Acabei de ler um livro que Portugal deveria ler. E devê-lo-ia
fazer por uma questão histórica, em homenagem à memória dos dez mil combatentes
portugueses que deram a vida na guerra do ultramar, e por respeito ao
sofrimento dos 900 000 que sobreviveram, mas muitos deles que ainda fazem
parte da nossa sociedade actual, sofrendo traumas psicológicos e físicos que os
marcaram para toda a vida. Foram homens enviados a defender um império colonial
de 500 anos, moribundo, numa guerra sem sentido, apenas e só por lealdade à
Pátria. Se há necessidade de atribuir culpas, que o seja à política e aos
políticos, já que, bem vistas as coisas, foram eles, capitães de Abril, homens
que também combateram no ultramar, os primeiros obreiros da liberdade.
O Livro tem por título «Declarações de Guerra», da autoria do
psicólogo Vasco Luís Curado, e é uma compilação de 48 testemunhos de
combatentes do ultramar, sofridos testemunhos, do antes, o durante e o depois
do ultramar. Obviamente que o autor não identifica os seus doentes. No final de
cada testemunho limita-se a dizer qual o posto e a arma.

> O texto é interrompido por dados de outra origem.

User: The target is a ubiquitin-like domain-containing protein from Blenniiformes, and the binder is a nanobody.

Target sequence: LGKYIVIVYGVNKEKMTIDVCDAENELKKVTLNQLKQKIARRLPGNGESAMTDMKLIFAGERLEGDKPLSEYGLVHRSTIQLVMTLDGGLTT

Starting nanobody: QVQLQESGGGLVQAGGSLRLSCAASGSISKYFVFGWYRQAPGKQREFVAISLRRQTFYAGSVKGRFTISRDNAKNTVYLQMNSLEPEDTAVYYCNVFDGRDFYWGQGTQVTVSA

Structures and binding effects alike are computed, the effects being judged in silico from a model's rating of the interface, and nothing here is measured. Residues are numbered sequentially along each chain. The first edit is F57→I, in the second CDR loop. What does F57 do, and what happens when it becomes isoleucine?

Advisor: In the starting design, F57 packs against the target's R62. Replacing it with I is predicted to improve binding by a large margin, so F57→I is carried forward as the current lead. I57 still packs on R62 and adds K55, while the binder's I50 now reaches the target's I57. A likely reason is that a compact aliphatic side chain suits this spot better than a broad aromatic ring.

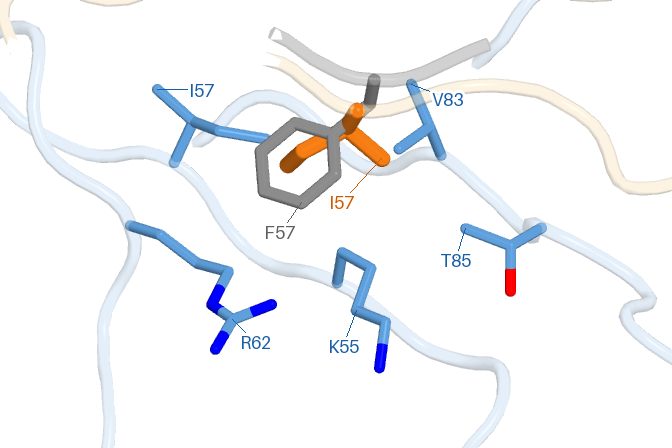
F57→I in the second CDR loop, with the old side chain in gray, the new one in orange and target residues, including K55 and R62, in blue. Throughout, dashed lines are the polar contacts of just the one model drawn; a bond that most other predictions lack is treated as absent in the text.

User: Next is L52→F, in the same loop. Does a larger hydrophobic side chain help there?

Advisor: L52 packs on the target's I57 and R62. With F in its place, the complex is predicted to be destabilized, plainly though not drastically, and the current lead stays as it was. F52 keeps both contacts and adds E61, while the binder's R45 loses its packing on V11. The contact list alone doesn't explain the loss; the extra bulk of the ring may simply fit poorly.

São quarenta e oito declarações de oficiais milicianos,
sargentos, furriéis, 1ºs cabos e soldados, servindo nos rangers, fuzileiros,
pára-quedistas, comandos e tropa normal.
Há passagens em que me vieram as lágrimas aos olhos. Numa,
que não esqueci, um soldado comando diz a dado passo, que numa operação, que
correu muito mal, no meio do mato, o seu amigo Valter morreu-lhe nos braços e
aí ele sentiu o seu corpo ficar dormente. Foi o espirito do Valter a entrar no
seu corpo. Cerca de vinte anos depois, em 1993, quando em Lisboa inauguraram o
monumento aos dez mil combatentes do ultramar mortos em combate, onde se
encontram inscritos os nomes de todos os que tombaram, esse antigo soldado comando
dirigiu-se ao monumento e foi em busca do nome do seu amigo Valter. Quando o
encontrou voltou a sentir o seu corpo a ficar dormente. Foi o espirito do
Valter que saiu do seu corpo e finalmente se libertou.

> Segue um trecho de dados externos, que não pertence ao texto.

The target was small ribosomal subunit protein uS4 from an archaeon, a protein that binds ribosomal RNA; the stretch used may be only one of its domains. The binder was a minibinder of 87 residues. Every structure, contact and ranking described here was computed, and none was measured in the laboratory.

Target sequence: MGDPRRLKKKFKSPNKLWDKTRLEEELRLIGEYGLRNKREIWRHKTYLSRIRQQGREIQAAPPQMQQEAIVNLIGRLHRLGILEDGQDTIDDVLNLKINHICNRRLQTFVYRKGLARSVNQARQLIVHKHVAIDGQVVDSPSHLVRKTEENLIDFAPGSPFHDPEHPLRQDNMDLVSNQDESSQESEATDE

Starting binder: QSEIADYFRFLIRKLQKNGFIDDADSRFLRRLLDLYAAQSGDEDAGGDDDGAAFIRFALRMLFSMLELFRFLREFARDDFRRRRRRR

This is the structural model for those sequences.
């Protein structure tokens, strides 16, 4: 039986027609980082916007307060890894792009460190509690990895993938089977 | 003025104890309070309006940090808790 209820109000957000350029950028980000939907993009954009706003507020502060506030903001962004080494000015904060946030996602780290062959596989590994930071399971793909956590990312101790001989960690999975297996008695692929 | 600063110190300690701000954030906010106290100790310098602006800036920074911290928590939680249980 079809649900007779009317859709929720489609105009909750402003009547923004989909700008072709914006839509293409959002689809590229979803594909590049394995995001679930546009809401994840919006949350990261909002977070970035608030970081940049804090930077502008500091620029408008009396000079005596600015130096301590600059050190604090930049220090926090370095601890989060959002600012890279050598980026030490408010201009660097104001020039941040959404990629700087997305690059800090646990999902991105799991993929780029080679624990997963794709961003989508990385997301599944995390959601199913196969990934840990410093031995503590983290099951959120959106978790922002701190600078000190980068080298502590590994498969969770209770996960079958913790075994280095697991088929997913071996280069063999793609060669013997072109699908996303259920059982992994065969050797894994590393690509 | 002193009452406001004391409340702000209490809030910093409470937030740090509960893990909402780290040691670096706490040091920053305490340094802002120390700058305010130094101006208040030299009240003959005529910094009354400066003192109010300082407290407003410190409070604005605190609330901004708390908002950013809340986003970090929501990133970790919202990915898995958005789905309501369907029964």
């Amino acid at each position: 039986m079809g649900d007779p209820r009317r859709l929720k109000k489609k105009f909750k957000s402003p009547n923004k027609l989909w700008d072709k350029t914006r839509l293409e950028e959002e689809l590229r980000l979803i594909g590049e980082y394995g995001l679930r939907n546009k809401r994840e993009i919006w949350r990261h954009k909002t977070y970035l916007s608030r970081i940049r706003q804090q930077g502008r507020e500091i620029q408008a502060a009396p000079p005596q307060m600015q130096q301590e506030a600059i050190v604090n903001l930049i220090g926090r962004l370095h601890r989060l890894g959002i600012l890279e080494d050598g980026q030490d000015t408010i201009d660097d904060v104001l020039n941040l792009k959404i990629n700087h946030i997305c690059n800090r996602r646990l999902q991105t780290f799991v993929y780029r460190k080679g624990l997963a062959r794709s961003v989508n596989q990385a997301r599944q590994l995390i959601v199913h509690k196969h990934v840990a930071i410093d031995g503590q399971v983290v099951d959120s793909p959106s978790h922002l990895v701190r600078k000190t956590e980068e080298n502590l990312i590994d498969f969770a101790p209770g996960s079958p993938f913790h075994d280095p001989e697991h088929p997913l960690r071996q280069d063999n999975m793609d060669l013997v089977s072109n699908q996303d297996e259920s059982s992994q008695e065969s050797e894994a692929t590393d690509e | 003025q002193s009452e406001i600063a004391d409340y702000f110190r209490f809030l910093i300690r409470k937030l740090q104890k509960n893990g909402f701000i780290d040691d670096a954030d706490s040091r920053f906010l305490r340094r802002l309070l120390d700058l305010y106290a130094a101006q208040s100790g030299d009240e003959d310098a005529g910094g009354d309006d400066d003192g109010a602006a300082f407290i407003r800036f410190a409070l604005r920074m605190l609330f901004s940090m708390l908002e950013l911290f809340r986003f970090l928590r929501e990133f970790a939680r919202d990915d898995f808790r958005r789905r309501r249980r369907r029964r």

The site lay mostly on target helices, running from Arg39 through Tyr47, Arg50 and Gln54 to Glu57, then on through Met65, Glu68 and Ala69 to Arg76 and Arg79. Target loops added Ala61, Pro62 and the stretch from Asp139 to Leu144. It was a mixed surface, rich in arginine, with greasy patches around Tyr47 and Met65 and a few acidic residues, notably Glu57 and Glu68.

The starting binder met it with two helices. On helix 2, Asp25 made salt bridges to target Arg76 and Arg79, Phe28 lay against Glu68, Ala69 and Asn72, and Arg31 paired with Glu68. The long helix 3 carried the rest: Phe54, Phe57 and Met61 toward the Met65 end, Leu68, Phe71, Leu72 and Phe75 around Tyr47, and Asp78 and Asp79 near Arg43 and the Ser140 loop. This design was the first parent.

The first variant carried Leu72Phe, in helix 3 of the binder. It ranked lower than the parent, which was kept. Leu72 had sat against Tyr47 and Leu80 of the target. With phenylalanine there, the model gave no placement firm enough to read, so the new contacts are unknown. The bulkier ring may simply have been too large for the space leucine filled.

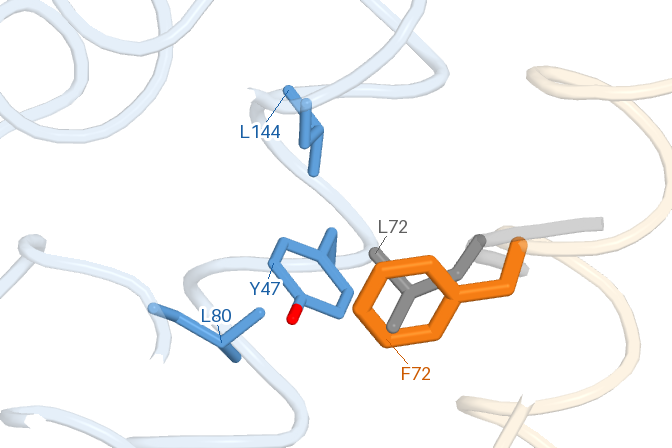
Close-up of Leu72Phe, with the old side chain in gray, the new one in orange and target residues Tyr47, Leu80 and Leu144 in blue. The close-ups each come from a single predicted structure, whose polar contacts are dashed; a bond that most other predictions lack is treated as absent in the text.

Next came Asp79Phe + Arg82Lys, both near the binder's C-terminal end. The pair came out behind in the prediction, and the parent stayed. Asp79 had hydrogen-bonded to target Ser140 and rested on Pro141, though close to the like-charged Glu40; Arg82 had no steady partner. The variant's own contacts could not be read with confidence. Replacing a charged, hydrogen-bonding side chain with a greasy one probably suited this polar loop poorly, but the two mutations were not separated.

Termino com a citação do final do penúltimo testemunho:
«Fomos os combatentes que andaram a lutar pela pátria nas
colónias ultramarinas. Agora somos desconhecidos. Já ninguém nos reconhece. Não
somos ninguém, não interessamos à sociedade, só éramos bons quando andávamos a
bater com as costas para sacrificar as nossas vidas em defesa de todos. Já
passámos à história. Nunca mais esqueceremos aqueles dias de terror. Todos nós
ficámos atormentados para o resto das nossas vidas. Deus nos abençoe.»